Otherwise, if a message should not dropped no matter what, then ReactedSubmissionPublisher.RELIABLE_SUBSCRIPTION
will cause the delivery attempt to never expire.
For all the other scenarios a simple Duration
can be use to define for how long a delivery should be attempted before expiring and dropping the message.
A ReactedSubmissionPublisher
instead, can control how messages are submitted. A submission can be done completely ignoring the backpressure information
or taking them in account. In case of message dropping backpressure strategy there isn't much difference, but in case of producer slowdown it changes
completely. With java public CompletionStage<Void> backpressurableSubmit(PayloadT message)
is possible to publish a message towards all the
subscribers and getting in return a CompletionStage
that is going to be completed only when the message delivery has been done or dropped by
all the subscribers.
This means that every non-ReactedSubmissionPublisher.BEST_EFFORT_SUBSCRIPTION
subscription has the power to slowdown the producer if this method and
the returned CompletionStage
are checked before sending the next message over the stream.
Creating a ReacteStreamPublisher
where Integer
are going to be streamed:
var streamPublisher = new ReactedSubmissionPublisher<Integer>(reactorSystem, "Test-Integer-Streamer-Publisher");
Then, given a Flow.Subscriber<Integer>
named SUBSCRIBER-$(N)
with N integer, we can subscribe for best effort updates:
streamPublisher.subscribe(SUBSCRIBER-1);
Note that as said above, with this overload the stream is not going to be replayable and a new sequencer thread will be created per subscription.
Let's create a replayable, best effort subscription now:
streamPublisher.subscribe(SUBSCRIBER-2, "Best effort replayable subscription 2);
While for creating a reliable, replayable subscription:
java streamPublisher.subscribe(SUBSCRIBER-3, ReactedSubmissionPublisher.RELIABLE_SUBSCRIPTION, "Reliable and replayable subscription")

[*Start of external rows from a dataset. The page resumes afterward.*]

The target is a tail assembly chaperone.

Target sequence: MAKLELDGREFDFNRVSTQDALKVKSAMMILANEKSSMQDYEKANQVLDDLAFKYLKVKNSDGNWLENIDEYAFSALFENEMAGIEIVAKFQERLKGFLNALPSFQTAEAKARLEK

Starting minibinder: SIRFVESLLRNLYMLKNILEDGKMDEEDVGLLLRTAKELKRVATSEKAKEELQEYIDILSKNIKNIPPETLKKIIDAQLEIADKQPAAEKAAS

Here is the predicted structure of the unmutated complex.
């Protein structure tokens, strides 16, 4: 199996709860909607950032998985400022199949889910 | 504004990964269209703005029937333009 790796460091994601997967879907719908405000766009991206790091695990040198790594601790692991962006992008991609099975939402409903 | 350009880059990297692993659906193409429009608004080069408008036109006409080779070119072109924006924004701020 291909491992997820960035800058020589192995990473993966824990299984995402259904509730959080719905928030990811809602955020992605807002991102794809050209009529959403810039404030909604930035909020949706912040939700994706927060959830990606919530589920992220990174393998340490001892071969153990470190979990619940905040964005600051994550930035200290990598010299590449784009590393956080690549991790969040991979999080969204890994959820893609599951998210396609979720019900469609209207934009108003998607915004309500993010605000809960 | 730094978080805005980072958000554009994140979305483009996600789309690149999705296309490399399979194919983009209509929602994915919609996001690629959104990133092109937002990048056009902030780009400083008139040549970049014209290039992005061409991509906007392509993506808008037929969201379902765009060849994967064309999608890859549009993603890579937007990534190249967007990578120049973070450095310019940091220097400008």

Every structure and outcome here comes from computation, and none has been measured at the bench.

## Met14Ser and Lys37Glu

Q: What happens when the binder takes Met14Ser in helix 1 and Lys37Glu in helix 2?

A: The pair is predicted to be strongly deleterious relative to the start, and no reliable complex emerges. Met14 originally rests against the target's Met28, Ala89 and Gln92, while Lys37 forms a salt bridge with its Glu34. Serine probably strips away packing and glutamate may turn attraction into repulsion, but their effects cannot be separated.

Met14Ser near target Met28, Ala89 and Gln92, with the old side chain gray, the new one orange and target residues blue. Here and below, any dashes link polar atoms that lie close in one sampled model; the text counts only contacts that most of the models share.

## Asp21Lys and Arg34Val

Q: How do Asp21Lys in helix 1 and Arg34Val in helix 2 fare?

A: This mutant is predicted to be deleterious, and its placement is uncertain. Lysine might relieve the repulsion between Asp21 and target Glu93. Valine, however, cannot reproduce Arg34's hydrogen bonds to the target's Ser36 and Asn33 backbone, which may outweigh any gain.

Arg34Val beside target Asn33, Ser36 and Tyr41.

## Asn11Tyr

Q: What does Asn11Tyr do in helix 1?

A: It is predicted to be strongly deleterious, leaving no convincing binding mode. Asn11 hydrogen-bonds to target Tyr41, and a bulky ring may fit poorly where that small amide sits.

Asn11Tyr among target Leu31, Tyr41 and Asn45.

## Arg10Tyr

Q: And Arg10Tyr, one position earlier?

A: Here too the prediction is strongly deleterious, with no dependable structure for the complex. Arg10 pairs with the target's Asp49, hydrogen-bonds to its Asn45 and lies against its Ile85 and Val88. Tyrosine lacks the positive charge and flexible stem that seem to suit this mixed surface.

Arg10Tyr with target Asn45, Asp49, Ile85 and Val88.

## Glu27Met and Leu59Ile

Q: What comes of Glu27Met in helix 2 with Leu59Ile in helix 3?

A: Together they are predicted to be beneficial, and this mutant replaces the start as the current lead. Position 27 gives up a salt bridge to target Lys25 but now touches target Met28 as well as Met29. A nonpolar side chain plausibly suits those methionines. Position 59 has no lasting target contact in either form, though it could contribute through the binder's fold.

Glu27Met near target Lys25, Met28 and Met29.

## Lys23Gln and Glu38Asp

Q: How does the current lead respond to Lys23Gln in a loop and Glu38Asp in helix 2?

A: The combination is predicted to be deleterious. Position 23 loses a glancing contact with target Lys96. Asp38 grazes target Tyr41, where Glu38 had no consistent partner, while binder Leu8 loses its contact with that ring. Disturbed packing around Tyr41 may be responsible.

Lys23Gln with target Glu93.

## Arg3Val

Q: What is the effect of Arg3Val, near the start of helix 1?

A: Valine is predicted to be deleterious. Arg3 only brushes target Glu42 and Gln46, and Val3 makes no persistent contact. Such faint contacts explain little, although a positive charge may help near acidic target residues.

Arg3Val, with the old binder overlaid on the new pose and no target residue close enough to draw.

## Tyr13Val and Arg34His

Or if we are picky, we can specify anything:
var asyncDeliveryService = Executors.newFixedThreadPool(2);
var sharedSequencer = new ThreadPoolExecutor(0, 1, 10, TimeUnit.SECONDS, new LinkedBlockingDeque<>());
streamPublisher.subscribe(ReactedSubmissionPublisher.ReActedSubscription.<Integer>newBuilder()
//Attempt delivery for 1 maximum 1 minute before giving up and dropping the update
.setBackpressureTimeout(Duration.ofMinutes(1))

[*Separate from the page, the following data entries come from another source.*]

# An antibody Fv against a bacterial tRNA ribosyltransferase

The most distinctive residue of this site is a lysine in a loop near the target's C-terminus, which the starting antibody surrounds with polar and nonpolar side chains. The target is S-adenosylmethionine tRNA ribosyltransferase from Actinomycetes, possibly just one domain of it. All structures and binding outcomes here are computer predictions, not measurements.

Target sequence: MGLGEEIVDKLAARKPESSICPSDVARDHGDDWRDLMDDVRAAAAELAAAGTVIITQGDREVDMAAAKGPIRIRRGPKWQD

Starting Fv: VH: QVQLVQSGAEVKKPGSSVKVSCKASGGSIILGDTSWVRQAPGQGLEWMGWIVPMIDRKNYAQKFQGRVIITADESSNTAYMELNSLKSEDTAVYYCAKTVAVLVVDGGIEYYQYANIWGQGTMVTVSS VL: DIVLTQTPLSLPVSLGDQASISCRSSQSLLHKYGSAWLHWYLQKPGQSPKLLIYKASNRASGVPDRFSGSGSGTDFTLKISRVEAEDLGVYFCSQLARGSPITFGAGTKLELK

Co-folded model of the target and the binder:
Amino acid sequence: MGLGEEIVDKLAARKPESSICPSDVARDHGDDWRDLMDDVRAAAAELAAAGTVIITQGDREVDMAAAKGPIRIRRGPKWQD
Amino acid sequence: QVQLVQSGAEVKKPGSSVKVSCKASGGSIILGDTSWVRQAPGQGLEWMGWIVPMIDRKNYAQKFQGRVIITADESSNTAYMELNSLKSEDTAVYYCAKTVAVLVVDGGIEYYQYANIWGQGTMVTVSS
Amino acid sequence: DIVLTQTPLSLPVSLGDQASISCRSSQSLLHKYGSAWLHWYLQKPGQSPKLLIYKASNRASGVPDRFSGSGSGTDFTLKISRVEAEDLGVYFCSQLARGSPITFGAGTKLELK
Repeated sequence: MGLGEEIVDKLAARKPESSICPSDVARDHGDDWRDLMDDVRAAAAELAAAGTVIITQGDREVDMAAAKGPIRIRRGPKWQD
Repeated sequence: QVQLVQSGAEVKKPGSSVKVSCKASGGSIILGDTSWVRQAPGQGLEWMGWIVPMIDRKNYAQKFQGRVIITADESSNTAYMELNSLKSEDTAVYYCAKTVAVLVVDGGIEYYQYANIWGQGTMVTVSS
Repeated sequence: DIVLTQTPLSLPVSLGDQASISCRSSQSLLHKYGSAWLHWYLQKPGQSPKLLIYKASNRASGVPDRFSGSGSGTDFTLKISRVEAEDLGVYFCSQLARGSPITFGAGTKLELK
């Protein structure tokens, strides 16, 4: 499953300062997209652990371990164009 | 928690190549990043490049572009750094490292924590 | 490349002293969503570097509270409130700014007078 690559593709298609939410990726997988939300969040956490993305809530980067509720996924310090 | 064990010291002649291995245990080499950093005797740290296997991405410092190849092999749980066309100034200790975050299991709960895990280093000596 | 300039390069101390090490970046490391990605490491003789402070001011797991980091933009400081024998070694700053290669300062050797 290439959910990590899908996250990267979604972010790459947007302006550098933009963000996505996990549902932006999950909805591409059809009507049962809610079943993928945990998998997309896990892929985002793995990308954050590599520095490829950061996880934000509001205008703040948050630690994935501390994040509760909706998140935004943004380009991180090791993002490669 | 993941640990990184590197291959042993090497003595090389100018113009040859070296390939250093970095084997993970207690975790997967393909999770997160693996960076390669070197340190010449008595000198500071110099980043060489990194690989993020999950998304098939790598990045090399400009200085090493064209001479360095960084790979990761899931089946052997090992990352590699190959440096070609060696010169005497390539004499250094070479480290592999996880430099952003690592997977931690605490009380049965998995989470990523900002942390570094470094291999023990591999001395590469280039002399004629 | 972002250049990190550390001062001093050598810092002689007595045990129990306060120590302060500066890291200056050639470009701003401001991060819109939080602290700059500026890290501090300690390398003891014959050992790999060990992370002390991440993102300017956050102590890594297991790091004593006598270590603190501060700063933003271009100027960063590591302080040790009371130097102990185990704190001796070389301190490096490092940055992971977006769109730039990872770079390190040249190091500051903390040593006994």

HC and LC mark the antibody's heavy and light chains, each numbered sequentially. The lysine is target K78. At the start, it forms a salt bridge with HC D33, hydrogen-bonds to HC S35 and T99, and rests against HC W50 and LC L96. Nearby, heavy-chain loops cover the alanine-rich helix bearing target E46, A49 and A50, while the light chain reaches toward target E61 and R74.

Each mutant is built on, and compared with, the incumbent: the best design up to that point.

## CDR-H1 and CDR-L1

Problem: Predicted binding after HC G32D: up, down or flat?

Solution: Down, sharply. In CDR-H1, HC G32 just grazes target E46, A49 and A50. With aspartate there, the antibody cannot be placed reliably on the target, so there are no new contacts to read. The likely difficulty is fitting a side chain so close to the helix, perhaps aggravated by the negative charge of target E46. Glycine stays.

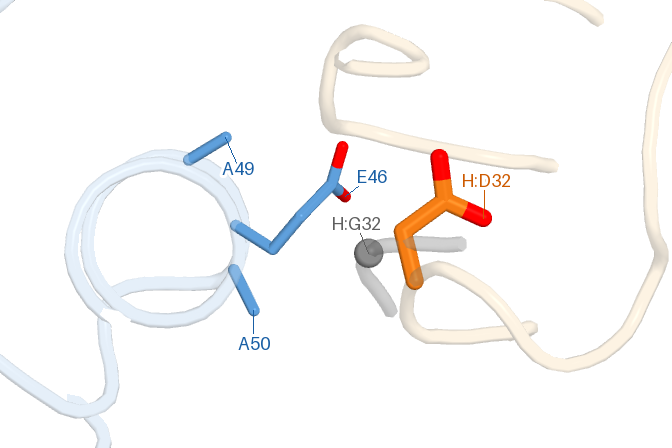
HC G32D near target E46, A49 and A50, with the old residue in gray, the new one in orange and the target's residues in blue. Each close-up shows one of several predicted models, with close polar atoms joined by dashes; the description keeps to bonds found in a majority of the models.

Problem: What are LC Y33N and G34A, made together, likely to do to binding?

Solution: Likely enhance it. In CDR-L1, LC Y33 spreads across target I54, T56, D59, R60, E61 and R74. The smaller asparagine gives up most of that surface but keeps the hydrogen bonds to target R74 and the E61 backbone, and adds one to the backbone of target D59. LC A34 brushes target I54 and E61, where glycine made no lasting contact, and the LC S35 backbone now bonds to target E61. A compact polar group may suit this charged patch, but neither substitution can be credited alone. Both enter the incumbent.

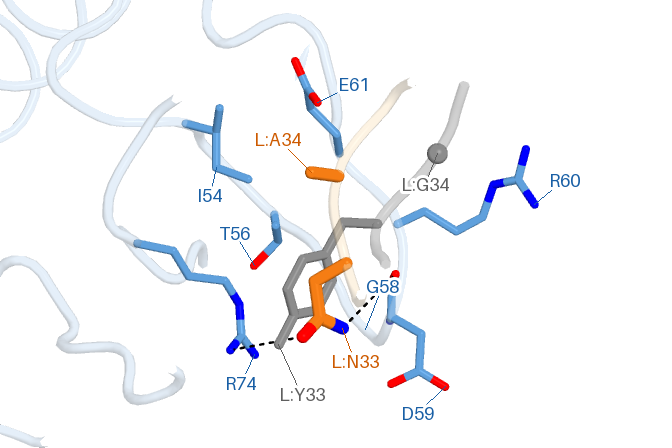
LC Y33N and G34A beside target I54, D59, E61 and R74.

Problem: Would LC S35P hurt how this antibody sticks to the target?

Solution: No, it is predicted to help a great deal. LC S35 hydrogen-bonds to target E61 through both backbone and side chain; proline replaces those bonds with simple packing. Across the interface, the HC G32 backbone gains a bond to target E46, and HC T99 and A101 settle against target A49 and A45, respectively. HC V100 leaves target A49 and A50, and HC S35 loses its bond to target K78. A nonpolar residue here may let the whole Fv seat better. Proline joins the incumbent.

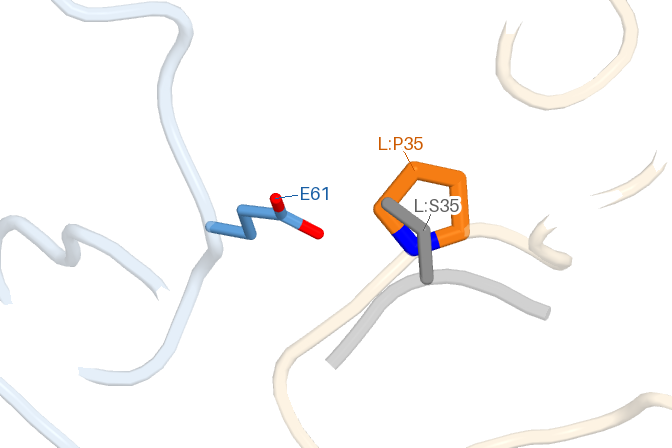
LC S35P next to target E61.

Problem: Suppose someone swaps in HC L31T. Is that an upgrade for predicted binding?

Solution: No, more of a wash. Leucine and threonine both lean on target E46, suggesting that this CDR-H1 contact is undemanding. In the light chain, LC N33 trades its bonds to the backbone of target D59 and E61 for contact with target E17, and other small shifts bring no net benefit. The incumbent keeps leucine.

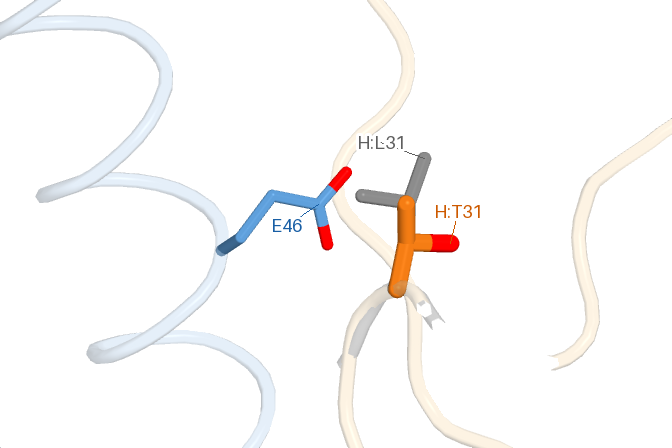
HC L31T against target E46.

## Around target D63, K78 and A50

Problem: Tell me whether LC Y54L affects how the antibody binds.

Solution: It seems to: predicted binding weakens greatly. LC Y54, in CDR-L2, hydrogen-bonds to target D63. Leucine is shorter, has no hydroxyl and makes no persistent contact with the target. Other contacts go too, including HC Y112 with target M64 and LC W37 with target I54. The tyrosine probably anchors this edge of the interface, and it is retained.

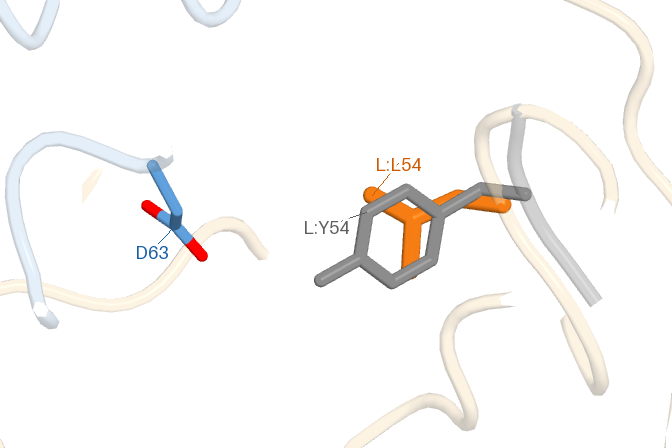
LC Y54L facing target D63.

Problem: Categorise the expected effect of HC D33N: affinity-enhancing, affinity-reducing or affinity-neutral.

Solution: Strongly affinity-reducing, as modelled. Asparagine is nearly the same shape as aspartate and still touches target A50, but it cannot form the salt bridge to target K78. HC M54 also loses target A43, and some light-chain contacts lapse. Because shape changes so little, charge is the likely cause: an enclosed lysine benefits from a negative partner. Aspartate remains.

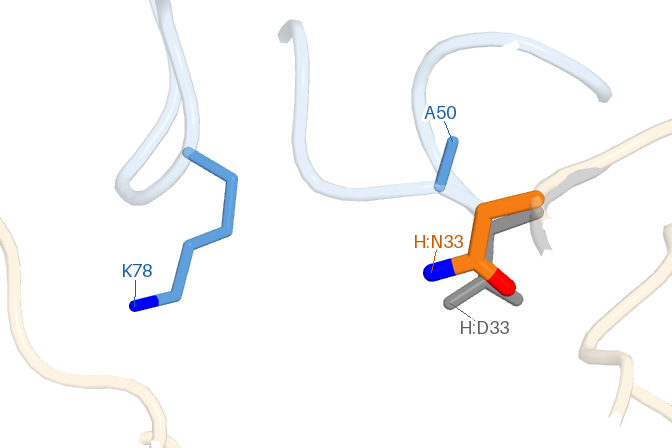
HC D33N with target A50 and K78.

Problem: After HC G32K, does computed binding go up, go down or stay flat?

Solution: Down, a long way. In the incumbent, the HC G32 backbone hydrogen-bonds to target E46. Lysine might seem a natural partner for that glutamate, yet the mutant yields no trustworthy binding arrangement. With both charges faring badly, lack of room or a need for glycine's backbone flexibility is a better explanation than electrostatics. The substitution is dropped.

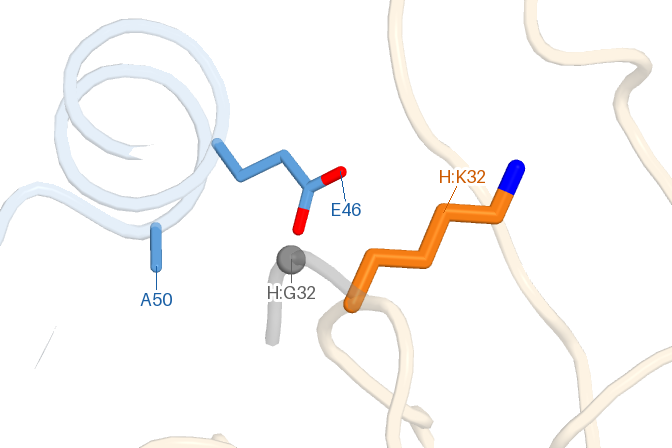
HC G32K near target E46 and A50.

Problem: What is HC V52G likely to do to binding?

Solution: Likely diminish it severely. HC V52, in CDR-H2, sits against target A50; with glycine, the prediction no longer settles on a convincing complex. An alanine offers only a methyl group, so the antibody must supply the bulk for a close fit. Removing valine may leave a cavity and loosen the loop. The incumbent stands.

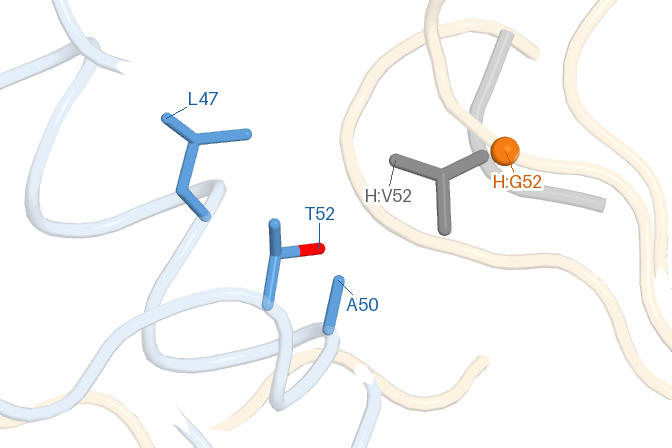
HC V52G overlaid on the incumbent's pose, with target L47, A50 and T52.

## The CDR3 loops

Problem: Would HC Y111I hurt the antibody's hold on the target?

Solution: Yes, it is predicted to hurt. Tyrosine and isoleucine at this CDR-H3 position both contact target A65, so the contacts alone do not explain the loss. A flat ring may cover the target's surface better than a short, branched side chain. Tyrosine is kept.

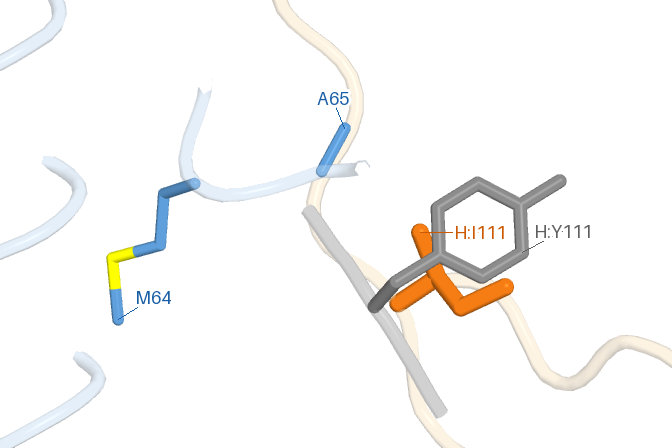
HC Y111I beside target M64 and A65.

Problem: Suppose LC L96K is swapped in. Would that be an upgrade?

//Before blocking on submission for lack of space, 256 entries can be temporarily stored into the internal buffer
.setBufferSize(256)
.setSubscriber(SUBSCRIBER-4)
.setSubscriberName("Picky, almost best effort subscription")
//This is for performing the async backpressure
.setAsyncBackpressurer(asyncDeliveryService)
//This is for ensuring that a submission request is never blocking even if the buffer is full and the
//submission order is not scrambled
.setSequencer(sharedSequencer)
.build())
Using a shared sequencer and a shared async backpressurer executor service (such as ForkJoinPool.commonPool()
) will expose the implementation
to cross local subscribers delays, but will not create any additional overhead due to excessive thread creation. This could be a strategy
to use when the number of subscribers within a single ReActed node should be high.
Given all the bove subscriptions, we can publish towards all of them regardless of the location using the ReactedStreamPublisher
.
If we want to use the standard interface that does not take in account the data producing slowdown backpressure strategy, we can do like this
java streamPublisher.submit(ANY_INTEGER);
Otherwise, if we want our flow to be automatically regulated according to the speed of the non-best effort consumers, we can do something like this:
AtomicInteger counter = new AtomicInteger(1);
CompletaionStage<Void operationComplete = AsyncUtils.asyncLoop(noValue -> streamPublisher.backpressurableSubmit(counter.getAndIncrement()),
null, (Void)null, REQUESTS_NUM);
A new submission will be sequentially attempted once a result (delivery or drop) for the previous one from all the subscribers, is known. REQUESTS_NUM
iteration will take
place. The call is non blocking and the returned CompletionStage
will be marked as completed once all the attempts have taken place.